In this breading preparation the spiciness and exoticness given by the paprika and turmeric combines with the flavor of the olives, the result is a rather tasty breading, good when you want to enrich a gratin dish of any kind: vegetables, meat or fish.

Breading and gratin

Breading and gratin are two food preparation and cooking techniques that have points in common and differences in the final result, but the underlying chemical reaction is the same and being aware of which one it is can avoid causing disaster if you are experimenting instead of following a step-by-step recipe. Notoriously, breading consists of entirely covering what is going to be cooked with a layer of breadcrumbs or flour, once cooked the dish will be covered entirely with a crunchy golden crust, whilst gratin is a cooking technique which aims at the formation of a crust crunchy on the surface while the heart will remain softer and moister. If you have at least the basic knowledge of these cooking techniques you will know that in the case of breading after the passage in the breadcrumbs there is that in the egg, while in the case of the gratin the recipes (at least those of vegetable gratins) in addition to the breadcrumbs prescribe also cover the dish with grated cheese or something similar. Do you know the real reason why you do it? Because the much desired golden crust is the result of a chemical reaction called the Maillard reaction (from the name of Louis Camille Maillard, French doctor and chemist), it is the reaction of proteins with sugars (to be precise Maillard, interested in the synthesis of proteins described how amino acids, the building blocks of proteins, interacted with sugars). Notoriously, the basic ingredient of breading (flour or breadcrumbs) is carbohydrates, i.e. complex sugars, while egg or grated cheese provide proteins. Why did I point out that in vegetable gratin recipes you will always find it and in meat or fish gratin recipes you might not find it? Because by using some precautions in cooking, the proteins of the basic dish could be enough to obtain the reaction, but obviously this will not happen if you are gratinating vegetables.

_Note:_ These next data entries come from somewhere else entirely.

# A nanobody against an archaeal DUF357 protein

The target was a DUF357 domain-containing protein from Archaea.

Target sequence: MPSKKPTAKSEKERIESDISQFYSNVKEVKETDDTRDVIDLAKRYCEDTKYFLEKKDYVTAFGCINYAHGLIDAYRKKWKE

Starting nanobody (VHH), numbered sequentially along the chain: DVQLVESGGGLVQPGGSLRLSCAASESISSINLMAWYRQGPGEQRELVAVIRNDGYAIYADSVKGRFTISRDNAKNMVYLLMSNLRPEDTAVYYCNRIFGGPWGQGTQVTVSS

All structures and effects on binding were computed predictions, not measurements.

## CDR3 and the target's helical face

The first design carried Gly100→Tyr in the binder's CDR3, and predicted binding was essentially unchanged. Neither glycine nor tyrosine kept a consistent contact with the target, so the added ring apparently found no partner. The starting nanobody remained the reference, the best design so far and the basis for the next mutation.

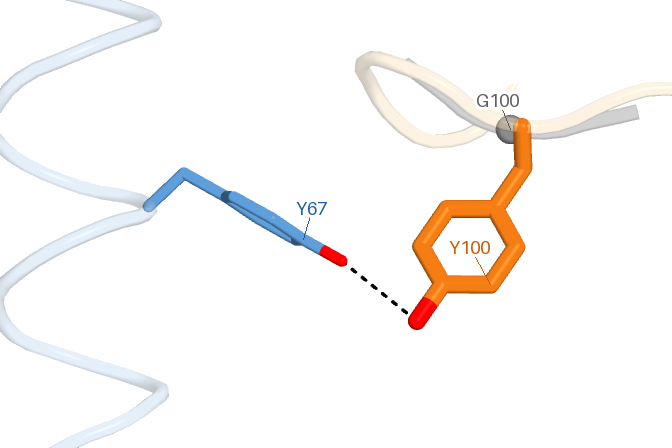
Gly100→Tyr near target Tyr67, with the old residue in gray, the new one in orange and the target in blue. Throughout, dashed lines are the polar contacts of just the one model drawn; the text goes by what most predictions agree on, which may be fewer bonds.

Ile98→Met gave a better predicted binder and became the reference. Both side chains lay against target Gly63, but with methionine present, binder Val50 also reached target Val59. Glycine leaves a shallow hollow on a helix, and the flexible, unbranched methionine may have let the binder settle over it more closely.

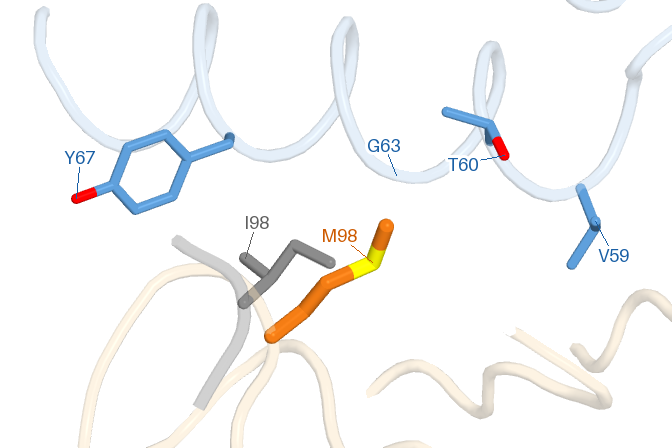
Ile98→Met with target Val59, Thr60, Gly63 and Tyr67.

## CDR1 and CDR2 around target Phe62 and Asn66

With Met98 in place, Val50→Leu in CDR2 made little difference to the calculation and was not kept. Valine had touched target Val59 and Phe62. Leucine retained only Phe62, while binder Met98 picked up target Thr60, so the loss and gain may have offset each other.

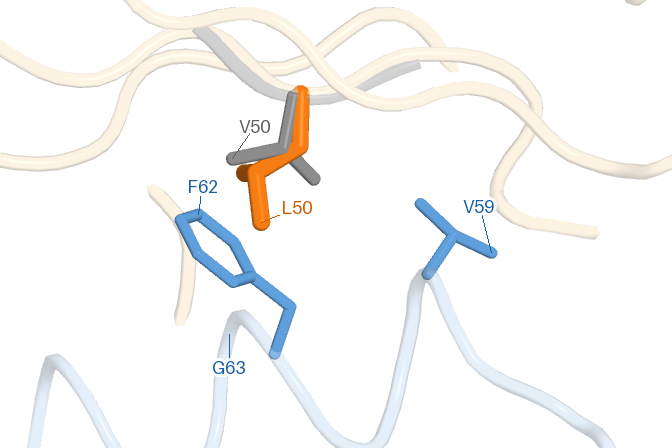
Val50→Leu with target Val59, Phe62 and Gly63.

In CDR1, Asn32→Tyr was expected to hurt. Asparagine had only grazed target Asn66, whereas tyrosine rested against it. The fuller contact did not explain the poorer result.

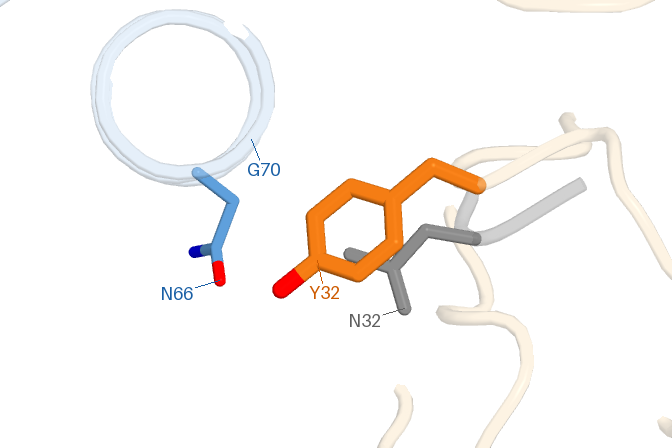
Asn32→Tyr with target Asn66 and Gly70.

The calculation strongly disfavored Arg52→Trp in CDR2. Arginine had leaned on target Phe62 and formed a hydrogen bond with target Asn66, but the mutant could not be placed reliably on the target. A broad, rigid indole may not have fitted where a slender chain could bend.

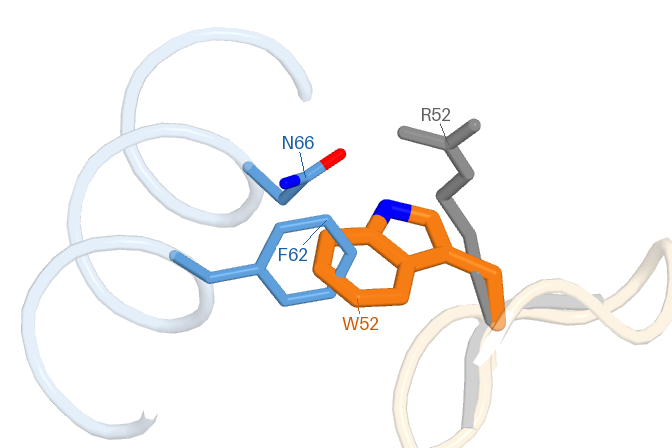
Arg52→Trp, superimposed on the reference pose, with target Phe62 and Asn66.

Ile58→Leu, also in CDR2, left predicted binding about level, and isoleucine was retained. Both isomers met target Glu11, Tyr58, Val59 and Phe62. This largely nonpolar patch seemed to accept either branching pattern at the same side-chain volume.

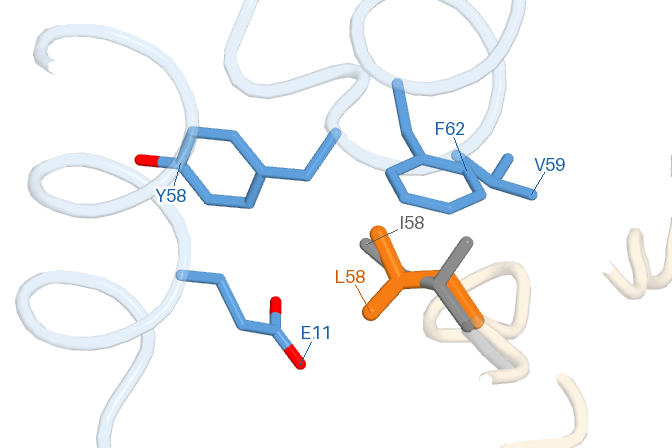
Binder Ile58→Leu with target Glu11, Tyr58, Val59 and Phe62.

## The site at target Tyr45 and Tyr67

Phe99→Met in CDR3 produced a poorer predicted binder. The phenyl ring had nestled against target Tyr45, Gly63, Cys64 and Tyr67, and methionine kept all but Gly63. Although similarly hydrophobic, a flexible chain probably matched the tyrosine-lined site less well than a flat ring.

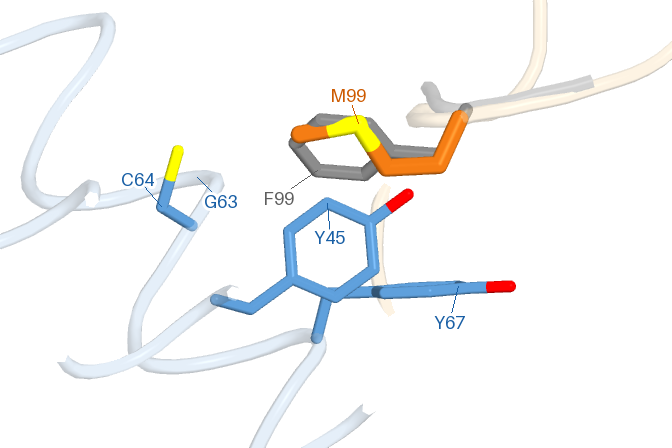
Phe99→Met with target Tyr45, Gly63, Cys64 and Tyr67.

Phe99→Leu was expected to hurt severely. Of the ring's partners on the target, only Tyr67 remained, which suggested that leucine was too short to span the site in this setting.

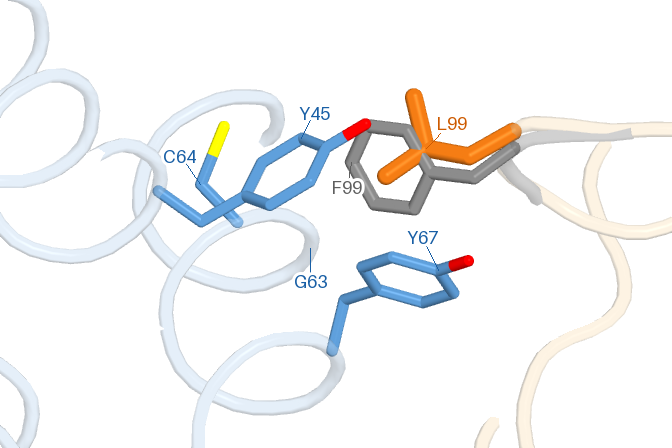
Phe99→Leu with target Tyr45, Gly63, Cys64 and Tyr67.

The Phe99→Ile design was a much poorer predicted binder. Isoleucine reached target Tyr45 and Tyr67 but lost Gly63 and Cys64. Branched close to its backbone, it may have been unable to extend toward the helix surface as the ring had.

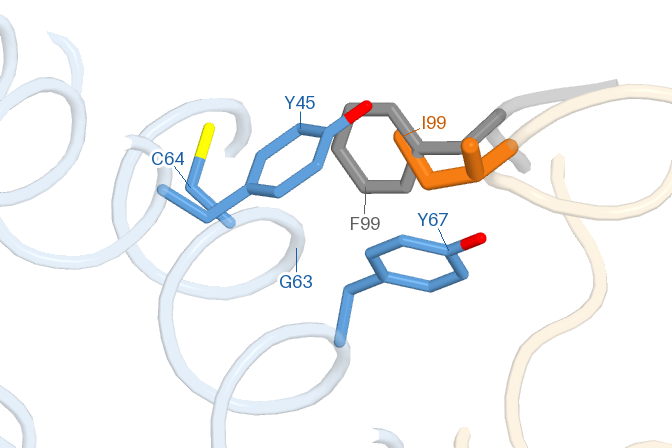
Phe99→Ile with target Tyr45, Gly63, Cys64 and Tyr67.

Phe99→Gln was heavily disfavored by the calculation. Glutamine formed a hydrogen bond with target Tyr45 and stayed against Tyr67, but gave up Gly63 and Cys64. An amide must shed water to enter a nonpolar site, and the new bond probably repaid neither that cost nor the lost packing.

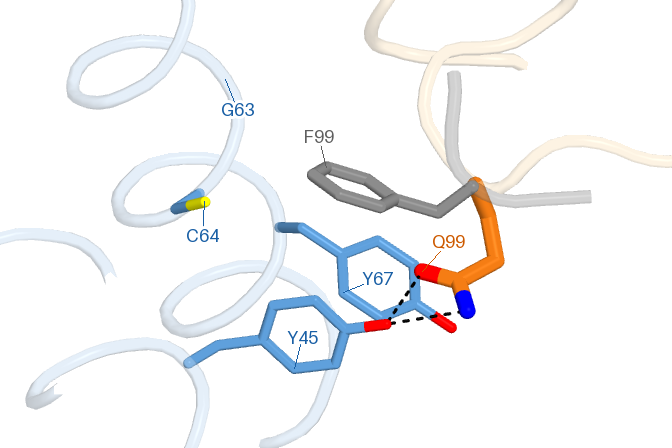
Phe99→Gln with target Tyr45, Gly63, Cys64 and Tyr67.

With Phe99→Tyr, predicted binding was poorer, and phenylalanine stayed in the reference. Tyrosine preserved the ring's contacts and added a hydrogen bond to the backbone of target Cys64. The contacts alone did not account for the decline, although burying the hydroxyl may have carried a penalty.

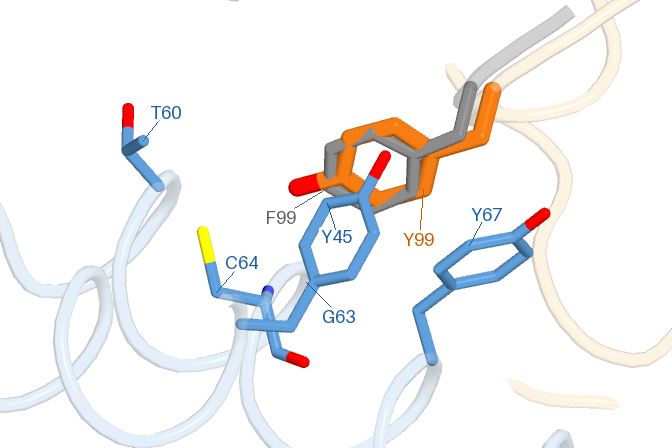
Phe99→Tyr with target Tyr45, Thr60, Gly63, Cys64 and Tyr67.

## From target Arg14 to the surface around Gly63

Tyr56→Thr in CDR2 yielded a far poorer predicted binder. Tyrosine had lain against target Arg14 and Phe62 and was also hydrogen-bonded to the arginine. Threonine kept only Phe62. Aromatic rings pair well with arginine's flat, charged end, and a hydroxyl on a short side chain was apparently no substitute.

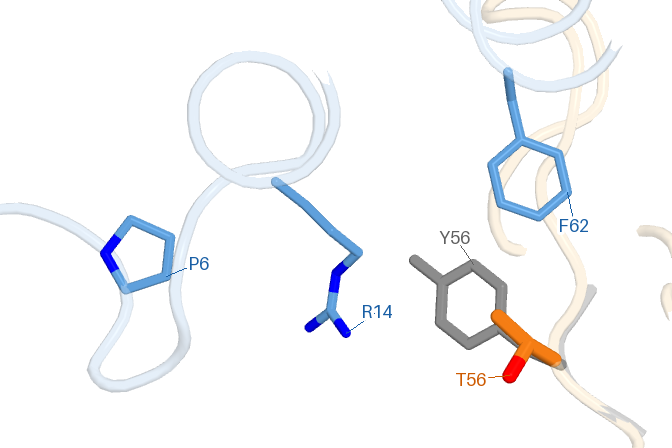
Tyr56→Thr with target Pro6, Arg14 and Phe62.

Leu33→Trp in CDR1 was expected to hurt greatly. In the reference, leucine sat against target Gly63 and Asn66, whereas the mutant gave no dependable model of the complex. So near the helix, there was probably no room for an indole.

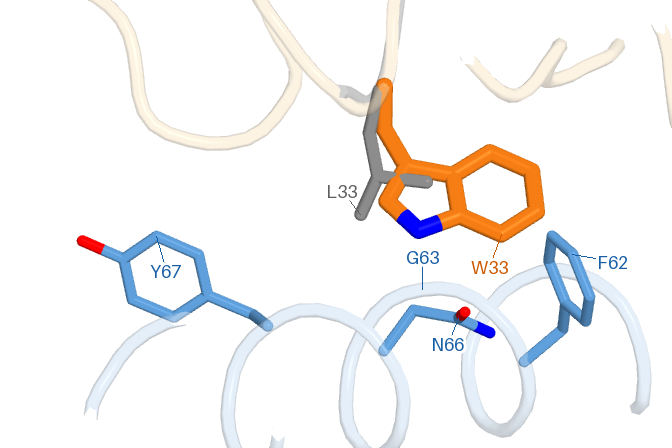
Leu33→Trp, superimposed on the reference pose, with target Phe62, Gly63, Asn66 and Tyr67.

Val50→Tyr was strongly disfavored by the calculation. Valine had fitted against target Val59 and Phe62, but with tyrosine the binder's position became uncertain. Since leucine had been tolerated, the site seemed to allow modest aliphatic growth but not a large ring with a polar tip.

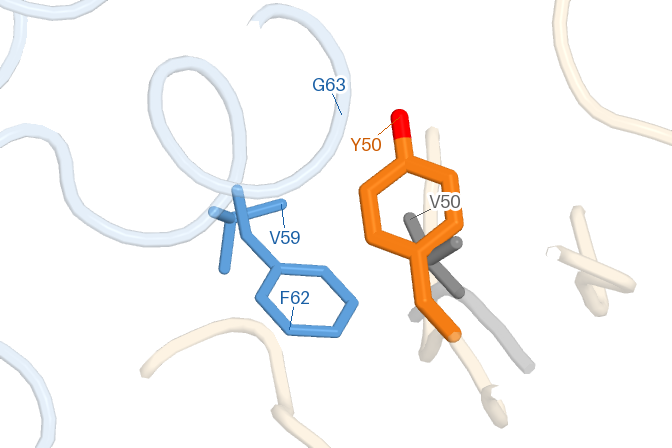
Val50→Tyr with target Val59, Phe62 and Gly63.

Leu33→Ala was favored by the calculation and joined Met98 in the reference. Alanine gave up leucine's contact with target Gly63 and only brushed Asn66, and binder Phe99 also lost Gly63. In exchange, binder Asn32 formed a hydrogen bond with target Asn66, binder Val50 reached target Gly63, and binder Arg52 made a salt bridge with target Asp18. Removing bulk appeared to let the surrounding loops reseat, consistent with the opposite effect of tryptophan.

Recommendations for using the ready mix for breading gratin with olives

As anticipated in the introduction, this is a breading with a strong flavor that you could use in any type of dish. We find olives both in recipes in which the main dish is other vegetables and in recipes where there is fish (pairing meat and olives, at least in gratin dishes, is less common in Italian recipes but no one forbids experimenting). Just to give a few examples: there are various versions of the cod gratin recipe which also include olives among the ingredients, but in the case of the olive gratin made with mussels in which after having opened the mussels from the heat the half mussel is filled with a mixture of breadcrumbs and chopped olives and you put it on the grill, it is clear that this ready-made olive breading is perfect and saves a lot of time.